• [Your assignment]:
From the records below, print exactly the lines starting at the one containing "Close-up of D100P" and ending at the one containing "Client: Consider Y56R/R58K/E100A/L102T.", ends included, and nothing else.

Dataset entries:
•••

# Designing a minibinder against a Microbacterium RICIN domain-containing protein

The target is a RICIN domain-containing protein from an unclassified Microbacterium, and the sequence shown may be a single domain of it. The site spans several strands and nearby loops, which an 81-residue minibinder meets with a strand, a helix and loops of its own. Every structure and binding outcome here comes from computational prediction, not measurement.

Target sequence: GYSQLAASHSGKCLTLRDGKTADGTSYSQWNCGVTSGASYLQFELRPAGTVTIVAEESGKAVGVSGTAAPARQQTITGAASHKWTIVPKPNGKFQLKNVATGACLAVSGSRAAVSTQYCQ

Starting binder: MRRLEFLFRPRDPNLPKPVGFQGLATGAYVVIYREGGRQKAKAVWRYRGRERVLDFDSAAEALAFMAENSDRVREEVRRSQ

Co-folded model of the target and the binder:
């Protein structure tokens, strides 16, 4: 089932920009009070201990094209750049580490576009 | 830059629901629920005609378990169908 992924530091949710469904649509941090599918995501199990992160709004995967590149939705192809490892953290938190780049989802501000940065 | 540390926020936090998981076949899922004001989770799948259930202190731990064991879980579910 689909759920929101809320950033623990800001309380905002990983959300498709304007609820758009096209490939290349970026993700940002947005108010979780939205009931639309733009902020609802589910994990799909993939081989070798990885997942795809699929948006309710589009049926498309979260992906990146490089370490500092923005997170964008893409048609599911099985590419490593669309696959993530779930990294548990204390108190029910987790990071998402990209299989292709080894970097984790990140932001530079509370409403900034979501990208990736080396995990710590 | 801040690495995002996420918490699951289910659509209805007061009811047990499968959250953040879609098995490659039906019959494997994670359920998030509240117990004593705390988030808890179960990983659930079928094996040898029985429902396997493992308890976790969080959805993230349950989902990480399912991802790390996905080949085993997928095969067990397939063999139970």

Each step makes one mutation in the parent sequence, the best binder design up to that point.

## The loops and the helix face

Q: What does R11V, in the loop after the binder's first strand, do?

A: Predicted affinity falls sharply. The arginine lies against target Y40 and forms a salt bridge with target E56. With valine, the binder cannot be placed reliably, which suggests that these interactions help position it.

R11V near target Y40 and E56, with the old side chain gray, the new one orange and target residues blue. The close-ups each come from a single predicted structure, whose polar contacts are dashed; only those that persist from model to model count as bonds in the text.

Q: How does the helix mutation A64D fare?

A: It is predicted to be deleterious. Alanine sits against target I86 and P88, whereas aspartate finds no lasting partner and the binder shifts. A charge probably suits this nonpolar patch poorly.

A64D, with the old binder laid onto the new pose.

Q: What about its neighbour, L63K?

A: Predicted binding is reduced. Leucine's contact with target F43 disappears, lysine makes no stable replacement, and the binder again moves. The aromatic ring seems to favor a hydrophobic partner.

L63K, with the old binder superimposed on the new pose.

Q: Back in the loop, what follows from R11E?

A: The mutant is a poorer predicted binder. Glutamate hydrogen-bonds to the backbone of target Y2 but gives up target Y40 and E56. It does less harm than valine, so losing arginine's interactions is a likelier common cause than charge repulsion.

•••

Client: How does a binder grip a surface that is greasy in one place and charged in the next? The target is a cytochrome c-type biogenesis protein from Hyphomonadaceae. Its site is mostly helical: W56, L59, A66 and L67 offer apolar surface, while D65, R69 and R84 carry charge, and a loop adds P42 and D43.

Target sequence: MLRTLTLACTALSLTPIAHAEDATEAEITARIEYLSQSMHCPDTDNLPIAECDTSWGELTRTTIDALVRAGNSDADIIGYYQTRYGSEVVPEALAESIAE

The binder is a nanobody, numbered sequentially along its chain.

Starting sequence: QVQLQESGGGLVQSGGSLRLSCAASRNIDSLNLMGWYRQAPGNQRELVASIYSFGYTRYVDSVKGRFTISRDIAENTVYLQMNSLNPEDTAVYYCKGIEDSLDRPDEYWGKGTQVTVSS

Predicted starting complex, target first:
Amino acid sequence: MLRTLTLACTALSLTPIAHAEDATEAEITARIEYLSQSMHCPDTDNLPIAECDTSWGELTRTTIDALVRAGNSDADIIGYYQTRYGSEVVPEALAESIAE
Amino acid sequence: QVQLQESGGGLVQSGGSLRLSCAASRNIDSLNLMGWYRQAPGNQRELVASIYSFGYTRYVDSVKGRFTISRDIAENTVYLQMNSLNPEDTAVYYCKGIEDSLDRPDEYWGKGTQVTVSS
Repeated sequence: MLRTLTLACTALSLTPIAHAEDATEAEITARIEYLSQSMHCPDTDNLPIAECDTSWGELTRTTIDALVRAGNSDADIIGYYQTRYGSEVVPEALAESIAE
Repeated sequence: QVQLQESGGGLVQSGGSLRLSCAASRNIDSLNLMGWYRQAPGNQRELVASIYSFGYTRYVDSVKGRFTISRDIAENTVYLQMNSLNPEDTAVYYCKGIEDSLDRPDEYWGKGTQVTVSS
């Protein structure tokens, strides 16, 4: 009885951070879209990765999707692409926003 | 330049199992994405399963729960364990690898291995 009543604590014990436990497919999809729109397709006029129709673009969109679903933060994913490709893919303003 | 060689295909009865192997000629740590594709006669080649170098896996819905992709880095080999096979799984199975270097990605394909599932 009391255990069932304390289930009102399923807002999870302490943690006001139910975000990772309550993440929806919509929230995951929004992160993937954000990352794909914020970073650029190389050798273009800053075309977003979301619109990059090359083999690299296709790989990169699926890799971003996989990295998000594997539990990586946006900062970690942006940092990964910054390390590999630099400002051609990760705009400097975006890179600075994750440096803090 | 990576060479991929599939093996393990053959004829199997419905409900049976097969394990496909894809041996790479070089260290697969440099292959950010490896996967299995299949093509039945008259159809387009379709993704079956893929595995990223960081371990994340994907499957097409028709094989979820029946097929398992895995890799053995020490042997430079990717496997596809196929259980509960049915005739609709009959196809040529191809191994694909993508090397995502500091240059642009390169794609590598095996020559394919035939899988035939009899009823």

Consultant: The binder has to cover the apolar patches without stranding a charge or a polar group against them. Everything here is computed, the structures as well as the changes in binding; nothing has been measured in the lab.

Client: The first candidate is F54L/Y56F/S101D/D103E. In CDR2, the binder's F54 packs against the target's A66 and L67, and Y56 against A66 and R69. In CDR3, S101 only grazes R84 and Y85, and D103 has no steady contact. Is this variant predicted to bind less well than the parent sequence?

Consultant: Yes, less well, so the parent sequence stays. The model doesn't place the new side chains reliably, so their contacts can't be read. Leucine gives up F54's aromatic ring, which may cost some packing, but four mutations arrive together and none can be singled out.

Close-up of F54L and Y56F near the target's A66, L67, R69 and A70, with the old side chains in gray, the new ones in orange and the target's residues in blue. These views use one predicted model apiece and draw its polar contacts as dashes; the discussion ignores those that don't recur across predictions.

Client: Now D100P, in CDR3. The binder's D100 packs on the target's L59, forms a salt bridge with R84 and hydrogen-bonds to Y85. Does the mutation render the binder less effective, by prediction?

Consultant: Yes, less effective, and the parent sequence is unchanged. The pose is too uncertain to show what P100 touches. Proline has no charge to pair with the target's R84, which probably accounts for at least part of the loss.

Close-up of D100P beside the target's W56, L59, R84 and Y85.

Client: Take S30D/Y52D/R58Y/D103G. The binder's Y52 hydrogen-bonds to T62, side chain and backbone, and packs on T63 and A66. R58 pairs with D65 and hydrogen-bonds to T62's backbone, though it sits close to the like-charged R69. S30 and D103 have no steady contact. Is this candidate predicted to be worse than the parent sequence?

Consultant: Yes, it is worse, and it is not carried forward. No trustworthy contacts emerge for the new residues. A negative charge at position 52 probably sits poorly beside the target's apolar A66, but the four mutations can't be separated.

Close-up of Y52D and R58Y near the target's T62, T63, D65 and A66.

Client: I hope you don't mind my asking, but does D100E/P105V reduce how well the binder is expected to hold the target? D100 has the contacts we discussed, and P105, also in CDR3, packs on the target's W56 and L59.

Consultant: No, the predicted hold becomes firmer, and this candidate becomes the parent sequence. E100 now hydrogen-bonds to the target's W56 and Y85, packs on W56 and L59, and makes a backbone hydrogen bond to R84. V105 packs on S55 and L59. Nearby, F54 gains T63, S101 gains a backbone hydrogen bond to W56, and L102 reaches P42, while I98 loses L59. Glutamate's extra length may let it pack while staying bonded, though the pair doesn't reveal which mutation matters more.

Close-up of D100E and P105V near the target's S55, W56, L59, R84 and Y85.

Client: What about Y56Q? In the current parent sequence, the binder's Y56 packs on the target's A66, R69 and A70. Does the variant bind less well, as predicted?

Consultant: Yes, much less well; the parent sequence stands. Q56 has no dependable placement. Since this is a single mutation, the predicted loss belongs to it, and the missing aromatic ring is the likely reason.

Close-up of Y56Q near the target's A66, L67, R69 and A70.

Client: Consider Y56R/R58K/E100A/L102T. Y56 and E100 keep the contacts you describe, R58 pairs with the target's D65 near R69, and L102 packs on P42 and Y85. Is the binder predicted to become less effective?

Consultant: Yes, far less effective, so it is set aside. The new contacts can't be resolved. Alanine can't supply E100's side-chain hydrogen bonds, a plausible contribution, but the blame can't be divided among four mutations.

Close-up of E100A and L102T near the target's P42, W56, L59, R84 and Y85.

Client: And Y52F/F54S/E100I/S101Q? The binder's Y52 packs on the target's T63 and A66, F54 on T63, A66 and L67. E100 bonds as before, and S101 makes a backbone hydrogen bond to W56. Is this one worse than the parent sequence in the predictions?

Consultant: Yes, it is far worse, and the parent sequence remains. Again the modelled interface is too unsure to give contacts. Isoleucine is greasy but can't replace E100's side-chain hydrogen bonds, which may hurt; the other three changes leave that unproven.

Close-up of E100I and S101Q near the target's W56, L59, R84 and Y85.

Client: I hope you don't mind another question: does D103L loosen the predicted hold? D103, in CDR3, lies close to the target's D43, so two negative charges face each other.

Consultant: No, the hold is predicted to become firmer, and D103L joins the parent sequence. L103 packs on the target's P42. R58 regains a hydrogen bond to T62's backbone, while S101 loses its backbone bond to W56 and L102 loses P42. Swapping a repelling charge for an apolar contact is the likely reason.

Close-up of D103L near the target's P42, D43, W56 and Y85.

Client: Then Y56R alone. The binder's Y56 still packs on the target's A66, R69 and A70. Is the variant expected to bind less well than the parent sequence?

•••

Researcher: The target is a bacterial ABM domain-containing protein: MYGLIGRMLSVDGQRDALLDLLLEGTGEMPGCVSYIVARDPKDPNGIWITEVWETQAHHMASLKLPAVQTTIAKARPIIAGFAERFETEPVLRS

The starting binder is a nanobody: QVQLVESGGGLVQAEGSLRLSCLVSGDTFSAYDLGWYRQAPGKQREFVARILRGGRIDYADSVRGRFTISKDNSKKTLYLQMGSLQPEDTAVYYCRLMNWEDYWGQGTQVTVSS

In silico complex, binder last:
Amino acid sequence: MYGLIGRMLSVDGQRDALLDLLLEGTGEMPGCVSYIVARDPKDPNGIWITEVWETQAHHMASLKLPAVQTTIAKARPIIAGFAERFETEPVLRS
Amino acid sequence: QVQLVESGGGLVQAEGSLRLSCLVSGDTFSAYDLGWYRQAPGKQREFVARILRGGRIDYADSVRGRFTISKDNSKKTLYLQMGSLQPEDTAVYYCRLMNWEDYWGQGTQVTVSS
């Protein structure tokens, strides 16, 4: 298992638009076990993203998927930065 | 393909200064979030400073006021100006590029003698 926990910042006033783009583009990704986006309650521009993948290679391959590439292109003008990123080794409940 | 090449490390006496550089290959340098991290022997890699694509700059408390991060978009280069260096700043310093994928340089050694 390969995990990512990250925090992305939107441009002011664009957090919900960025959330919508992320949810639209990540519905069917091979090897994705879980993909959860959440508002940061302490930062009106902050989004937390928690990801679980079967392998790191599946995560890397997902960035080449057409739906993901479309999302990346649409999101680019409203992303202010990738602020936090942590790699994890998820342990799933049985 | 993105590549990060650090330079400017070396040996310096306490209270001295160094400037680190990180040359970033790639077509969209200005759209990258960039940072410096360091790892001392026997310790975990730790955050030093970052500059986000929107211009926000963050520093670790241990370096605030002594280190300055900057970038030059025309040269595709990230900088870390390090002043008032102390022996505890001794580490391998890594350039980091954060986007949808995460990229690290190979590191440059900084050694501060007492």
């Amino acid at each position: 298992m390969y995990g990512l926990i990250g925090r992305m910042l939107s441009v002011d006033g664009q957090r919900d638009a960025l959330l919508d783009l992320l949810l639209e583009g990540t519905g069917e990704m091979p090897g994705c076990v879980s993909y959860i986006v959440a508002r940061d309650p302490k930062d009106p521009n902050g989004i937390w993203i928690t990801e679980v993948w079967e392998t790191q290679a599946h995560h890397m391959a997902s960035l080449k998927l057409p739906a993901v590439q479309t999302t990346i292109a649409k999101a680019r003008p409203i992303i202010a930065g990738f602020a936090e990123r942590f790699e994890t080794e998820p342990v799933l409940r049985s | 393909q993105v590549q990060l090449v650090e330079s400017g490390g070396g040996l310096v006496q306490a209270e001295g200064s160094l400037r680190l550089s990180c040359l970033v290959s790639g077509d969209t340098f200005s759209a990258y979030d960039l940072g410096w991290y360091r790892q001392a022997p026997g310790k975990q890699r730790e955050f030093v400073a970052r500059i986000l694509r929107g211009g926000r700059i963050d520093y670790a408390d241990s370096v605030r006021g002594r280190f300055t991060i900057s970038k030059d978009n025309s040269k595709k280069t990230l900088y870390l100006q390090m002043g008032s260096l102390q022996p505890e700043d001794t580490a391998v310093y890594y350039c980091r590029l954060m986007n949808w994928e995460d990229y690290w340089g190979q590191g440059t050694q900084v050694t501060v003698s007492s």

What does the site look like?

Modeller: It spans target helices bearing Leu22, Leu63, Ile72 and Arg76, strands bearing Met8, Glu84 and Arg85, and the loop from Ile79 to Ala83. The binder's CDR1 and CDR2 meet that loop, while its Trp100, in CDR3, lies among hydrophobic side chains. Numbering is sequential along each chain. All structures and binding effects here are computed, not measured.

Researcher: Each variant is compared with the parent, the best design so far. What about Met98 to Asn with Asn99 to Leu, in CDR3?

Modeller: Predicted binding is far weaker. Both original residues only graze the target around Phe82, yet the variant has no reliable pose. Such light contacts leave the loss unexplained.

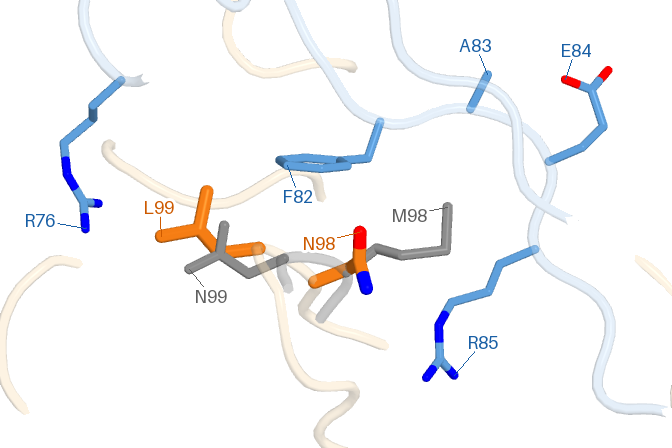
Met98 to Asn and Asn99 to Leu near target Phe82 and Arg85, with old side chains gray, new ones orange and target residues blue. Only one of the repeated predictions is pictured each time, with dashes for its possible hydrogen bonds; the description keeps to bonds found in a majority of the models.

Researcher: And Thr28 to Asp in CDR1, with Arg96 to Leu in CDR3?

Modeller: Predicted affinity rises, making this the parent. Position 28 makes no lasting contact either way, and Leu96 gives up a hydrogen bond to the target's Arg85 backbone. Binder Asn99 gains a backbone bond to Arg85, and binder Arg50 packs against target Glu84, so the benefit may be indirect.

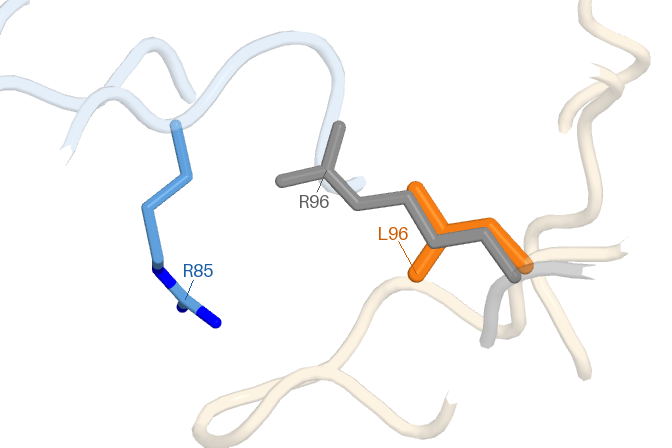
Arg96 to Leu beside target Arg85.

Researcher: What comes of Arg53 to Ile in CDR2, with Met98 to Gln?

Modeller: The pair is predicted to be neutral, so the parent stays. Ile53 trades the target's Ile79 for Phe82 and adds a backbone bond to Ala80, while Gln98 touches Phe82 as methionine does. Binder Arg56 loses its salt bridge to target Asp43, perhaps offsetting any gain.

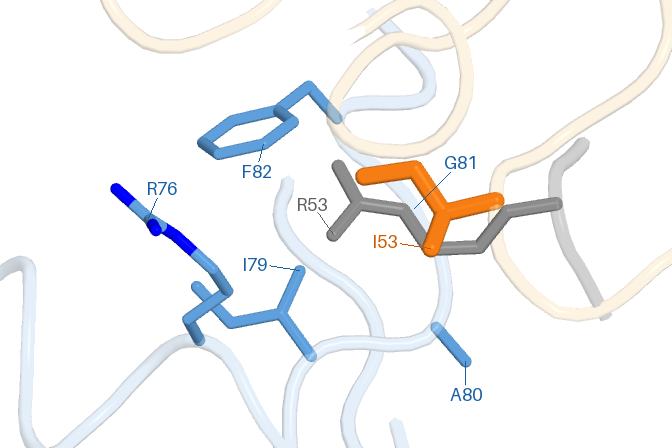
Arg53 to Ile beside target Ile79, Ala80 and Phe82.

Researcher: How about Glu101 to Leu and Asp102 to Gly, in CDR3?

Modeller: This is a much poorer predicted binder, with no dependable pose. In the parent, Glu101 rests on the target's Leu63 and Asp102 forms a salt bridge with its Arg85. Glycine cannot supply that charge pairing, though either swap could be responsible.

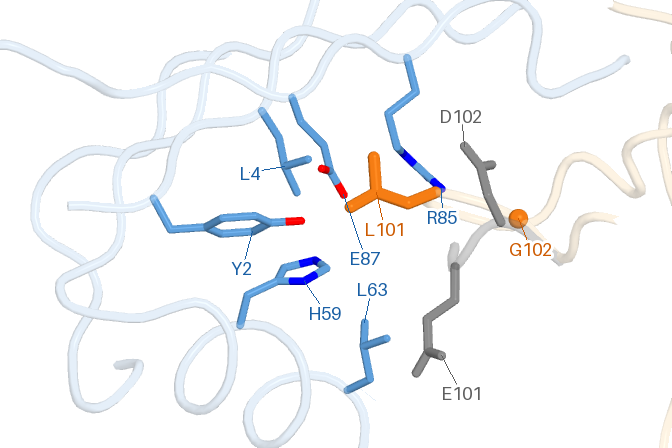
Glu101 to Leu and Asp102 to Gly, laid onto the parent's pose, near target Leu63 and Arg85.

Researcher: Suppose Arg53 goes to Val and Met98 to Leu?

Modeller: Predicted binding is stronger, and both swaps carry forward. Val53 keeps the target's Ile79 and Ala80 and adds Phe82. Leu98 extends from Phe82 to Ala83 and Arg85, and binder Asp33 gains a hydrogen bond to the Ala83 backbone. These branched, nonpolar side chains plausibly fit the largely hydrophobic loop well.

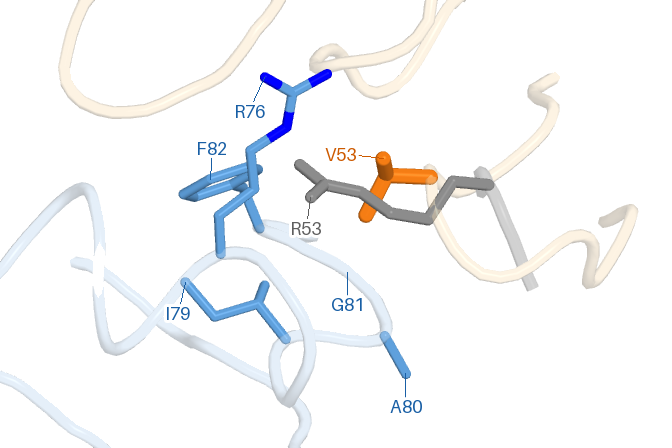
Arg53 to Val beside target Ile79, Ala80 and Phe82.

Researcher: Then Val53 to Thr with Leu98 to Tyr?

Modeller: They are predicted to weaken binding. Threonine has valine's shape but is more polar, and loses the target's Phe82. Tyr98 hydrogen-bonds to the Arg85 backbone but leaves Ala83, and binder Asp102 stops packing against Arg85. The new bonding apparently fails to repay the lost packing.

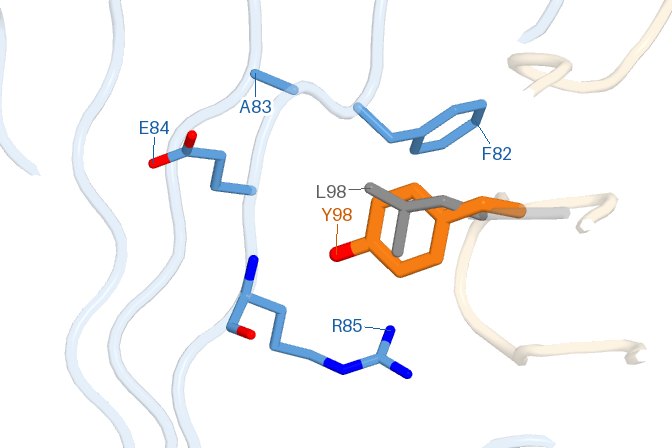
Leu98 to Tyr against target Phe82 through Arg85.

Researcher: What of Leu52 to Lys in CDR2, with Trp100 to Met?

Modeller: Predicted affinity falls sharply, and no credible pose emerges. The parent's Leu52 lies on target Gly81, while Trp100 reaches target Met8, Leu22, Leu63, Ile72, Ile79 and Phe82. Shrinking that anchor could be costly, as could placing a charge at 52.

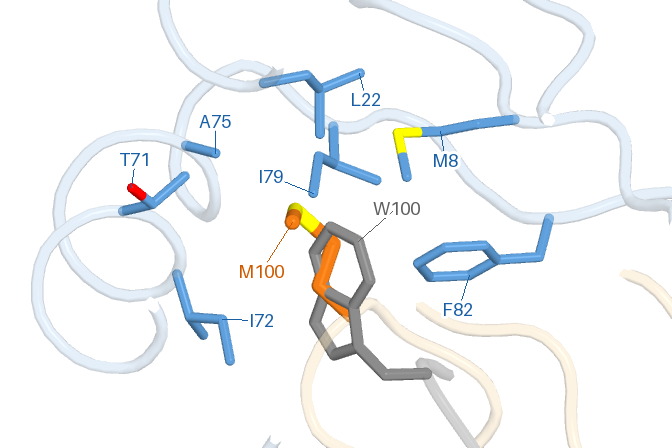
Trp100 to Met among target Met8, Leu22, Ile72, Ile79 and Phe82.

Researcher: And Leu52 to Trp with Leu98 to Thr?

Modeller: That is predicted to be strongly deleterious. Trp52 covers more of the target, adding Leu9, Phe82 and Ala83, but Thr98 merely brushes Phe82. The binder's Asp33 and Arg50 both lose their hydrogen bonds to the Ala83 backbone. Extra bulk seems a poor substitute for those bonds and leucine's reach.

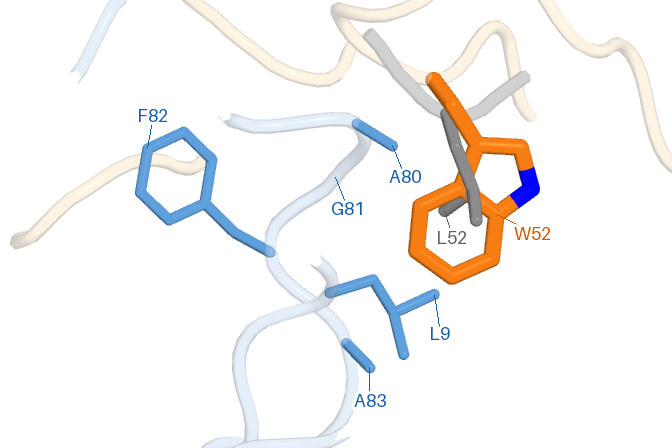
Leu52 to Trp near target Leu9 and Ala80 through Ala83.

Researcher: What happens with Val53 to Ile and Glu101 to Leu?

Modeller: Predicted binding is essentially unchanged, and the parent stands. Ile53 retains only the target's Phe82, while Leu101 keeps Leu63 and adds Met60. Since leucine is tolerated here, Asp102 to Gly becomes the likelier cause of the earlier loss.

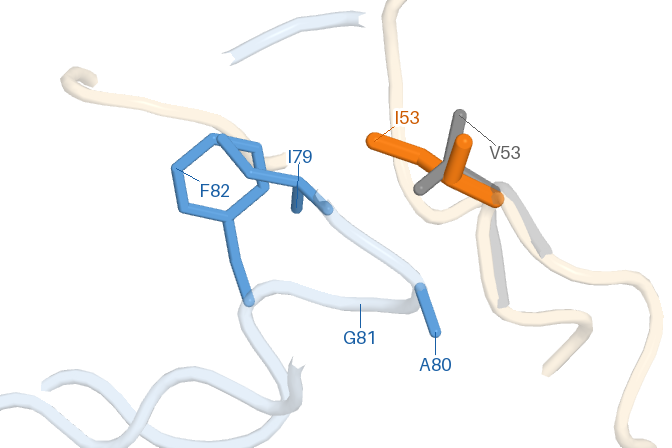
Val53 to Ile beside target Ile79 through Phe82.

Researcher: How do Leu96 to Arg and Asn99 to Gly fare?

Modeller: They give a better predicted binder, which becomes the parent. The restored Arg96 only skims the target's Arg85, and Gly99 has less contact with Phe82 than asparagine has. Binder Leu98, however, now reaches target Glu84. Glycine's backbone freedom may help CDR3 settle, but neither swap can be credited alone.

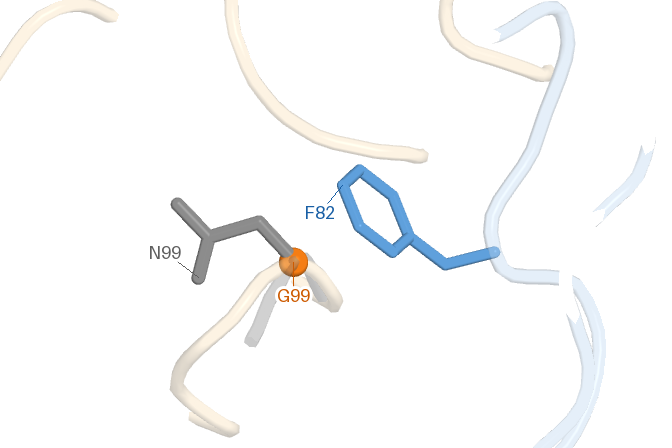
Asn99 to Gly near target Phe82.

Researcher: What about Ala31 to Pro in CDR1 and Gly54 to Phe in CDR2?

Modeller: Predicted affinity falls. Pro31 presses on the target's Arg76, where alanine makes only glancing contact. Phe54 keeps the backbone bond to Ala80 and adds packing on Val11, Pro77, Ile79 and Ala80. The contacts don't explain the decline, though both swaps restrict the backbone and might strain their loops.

•••

• [Task result]:
Close-up of D100P beside the target's W56, L59, R84 and Y85.

Client: Take S30D/Y52D/R58Y/D103G. The binder's Y52 hydrogen-bonds to T62, side chain and backbone, and packs on T63 and A66. R58 pairs with D65 and hydrogen-bonds to T62's backbone, though it sits close to the like-charged R69. S30 and D103 have no steady contact. Is this candidate predicted to be worse than the parent sequence?

Consultant: Yes, it is worse, and it is not carried forward. No trustworthy contacts emerge for the new residues. A negative charge at position 52 probably sits poorly beside the target's apolar A66, but the four mutations can't be separated.

Close-up of Y52D and R58Y near the target's T62, T63, D65 and A66.

Client: I hope you don't mind my asking, but does D100E/P105V reduce how well the binder is expected to hold the target? D100 has the contacts we discussed, and P105, also in CDR3, packs on the target's W56 and L59.

Consultant: No, the predicted hold becomes firmer, and this candidate becomes the parent sequence. E100 now hydrogen-bonds to the target's W56 and Y85, packs on W56 and L59, and makes a backbone hydrogen bond to R84. V105 packs on S55 and L59. Nearby, F54 gains T63, S101 gains a backbone hydrogen bond to W56, and L102 reaches P42, while I98 loses L59. Glutamate's extra length may let it pack while staying bonded, though the pair doesn't reveal which mutation matters more.

Close-up of D100E and P105V near the target's S55, W56, L59, R84 and Y85.

Client: What about Y56Q? In the current parent sequence, the binder's Y56 packs on the target's A66, R69 and A70. Does the variant bind less well, as predicted?

Consultant: Yes, much less well; the parent sequence stands. Q56 has no dependable placement. Since this is a single mutation, the predicted loss belongs to it, and the missing aromatic ring is the likely reason.

Close-up of Y56Q near the target's A66, L67, R69 and A70.

Client: Consider Y56R/R58K/E100A/L102T. Y56 and E100 keep the contacts you describe, R58 pairs with the target's D65 near R69, and L102 packs on P42 and Y85. Is the binder predicted to become less effective?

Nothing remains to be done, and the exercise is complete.